Que faire à Paris en juin ? Le Château de Versailles à l’Institut du Monde Arabe : 5 expositions à visiter

Balade ensoleillée au château de Versailles pour admirateur des chefs-d’œuvre, voyage en Algérie à l’Institut du monde arabe ou escapades entre d’espiègles petits princes dans les jardins du Domaine national du Palais-Royal… Connaissance des Arts a Sélectionné pour vous 5 idées d’expositions à découvrir ce week-end à Paris.

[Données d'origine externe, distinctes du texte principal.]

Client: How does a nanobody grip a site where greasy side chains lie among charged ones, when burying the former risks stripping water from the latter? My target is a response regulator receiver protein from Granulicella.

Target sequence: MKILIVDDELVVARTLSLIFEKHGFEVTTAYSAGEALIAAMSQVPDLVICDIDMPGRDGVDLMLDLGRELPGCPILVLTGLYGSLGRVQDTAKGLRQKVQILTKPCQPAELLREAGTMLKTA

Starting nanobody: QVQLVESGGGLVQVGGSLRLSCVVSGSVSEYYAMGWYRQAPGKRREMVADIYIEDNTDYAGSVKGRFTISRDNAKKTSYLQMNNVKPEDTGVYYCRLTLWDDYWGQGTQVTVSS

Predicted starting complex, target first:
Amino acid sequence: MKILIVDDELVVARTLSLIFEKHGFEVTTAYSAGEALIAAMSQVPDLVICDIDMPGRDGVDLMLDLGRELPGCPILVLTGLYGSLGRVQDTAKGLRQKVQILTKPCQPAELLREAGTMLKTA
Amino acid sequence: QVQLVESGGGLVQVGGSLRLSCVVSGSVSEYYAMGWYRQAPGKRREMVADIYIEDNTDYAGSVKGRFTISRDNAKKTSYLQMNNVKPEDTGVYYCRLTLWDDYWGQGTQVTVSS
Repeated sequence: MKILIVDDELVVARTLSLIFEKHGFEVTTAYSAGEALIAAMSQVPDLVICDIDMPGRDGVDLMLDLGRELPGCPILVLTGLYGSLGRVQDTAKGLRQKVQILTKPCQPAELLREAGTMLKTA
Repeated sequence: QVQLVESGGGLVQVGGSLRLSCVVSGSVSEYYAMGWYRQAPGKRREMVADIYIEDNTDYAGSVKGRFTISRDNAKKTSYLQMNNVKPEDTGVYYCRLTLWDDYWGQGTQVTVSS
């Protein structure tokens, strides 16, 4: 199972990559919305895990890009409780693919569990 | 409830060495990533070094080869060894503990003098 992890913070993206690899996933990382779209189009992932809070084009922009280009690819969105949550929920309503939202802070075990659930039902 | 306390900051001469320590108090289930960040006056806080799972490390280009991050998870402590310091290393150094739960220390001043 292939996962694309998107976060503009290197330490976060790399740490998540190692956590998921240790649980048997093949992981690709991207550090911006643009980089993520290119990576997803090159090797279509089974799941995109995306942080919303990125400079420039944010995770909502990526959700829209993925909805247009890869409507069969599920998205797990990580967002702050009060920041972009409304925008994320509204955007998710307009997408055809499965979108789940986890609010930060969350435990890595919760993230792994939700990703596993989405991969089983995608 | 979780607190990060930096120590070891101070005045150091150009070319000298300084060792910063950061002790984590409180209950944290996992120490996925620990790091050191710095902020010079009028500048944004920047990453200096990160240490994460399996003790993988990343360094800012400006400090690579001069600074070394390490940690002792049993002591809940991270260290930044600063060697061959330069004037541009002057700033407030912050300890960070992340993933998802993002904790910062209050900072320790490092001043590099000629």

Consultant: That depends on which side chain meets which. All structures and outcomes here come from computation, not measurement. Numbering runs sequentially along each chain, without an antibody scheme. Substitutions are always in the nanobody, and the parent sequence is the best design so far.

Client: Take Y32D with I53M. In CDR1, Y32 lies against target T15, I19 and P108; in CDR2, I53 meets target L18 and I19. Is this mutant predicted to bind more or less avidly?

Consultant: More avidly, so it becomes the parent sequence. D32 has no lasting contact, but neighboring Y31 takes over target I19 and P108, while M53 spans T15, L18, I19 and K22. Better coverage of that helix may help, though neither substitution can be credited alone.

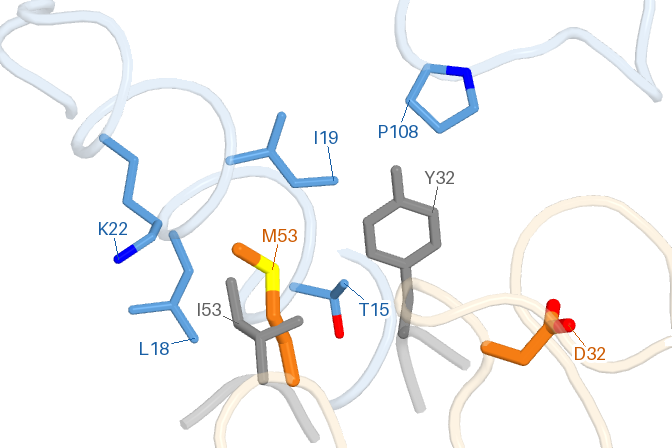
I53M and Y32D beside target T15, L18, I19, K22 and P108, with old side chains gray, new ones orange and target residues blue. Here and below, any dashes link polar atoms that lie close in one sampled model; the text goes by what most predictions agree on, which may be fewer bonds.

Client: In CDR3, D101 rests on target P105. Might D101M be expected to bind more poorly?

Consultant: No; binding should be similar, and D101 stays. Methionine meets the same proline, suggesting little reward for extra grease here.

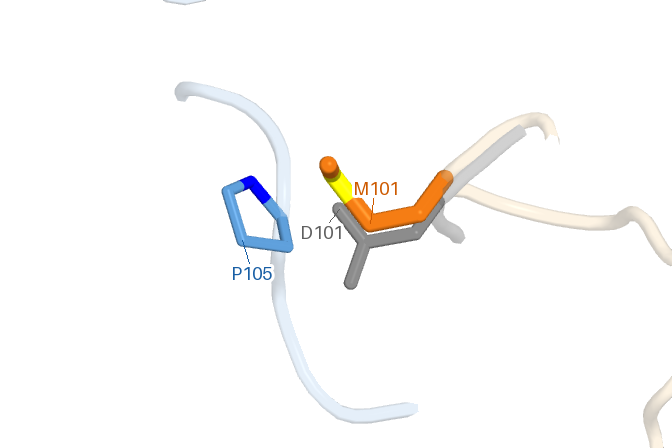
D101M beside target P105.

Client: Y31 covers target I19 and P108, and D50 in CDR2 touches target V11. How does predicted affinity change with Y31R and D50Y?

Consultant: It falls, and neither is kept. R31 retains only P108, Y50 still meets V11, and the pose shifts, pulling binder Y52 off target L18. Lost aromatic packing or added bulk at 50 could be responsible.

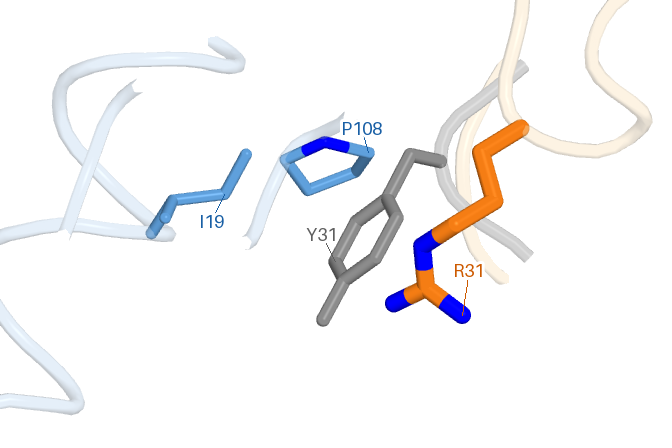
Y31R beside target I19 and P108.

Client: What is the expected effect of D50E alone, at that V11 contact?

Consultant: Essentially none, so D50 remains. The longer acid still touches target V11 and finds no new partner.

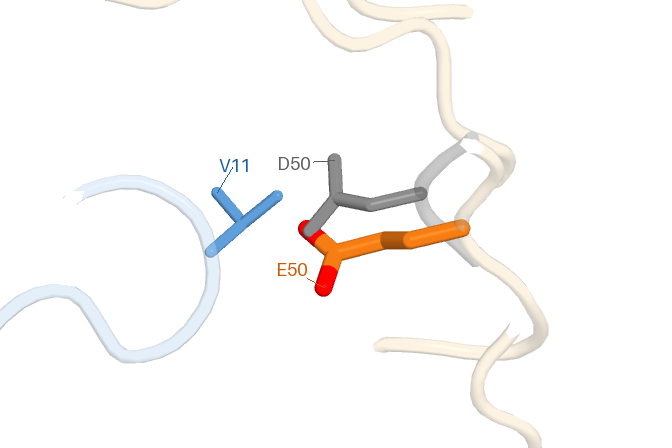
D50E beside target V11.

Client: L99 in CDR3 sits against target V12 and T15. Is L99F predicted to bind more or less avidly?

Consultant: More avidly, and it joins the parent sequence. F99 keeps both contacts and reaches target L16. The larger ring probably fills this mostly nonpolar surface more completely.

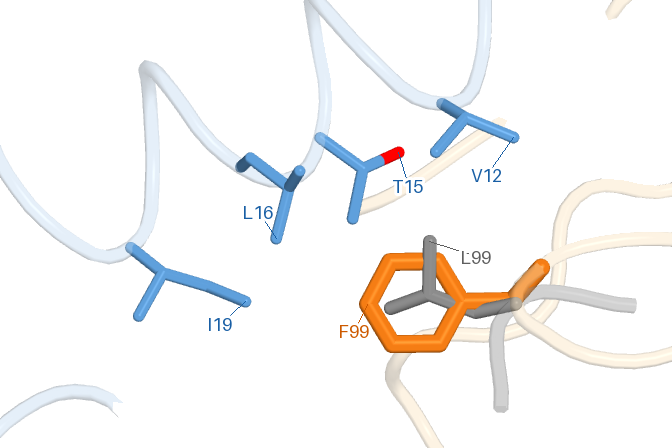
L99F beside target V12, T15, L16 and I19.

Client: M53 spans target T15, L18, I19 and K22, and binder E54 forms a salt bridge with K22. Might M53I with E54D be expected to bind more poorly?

En cette saison printanière, profitez des beautés pour vous balader dans les jardins Domaine national du Palais Royal pour et découvrez les petits princes verts de Fabrice Hyber ou au château de Versailles où de majestueux marbres sont mis à l’honneur. Si la chaleur à la raison de vos envies d’échappées en extérieur, ne manquez pas une évasion entre l’expressionnisme abstraction et l’abstraction de Jaffe Reine au Centre Pompidou ou une évasion dans la poésie des énigmatiques peintures de Toyen au musée d’ Art moderne. Ou bien encore, faites un détour par l’Algérie à travers 3 générations d’artistes à l’Institut du monde arabe. Connaissance des Arts Une sélection pour vous de 5 expositions à visiter Paris ce week-end.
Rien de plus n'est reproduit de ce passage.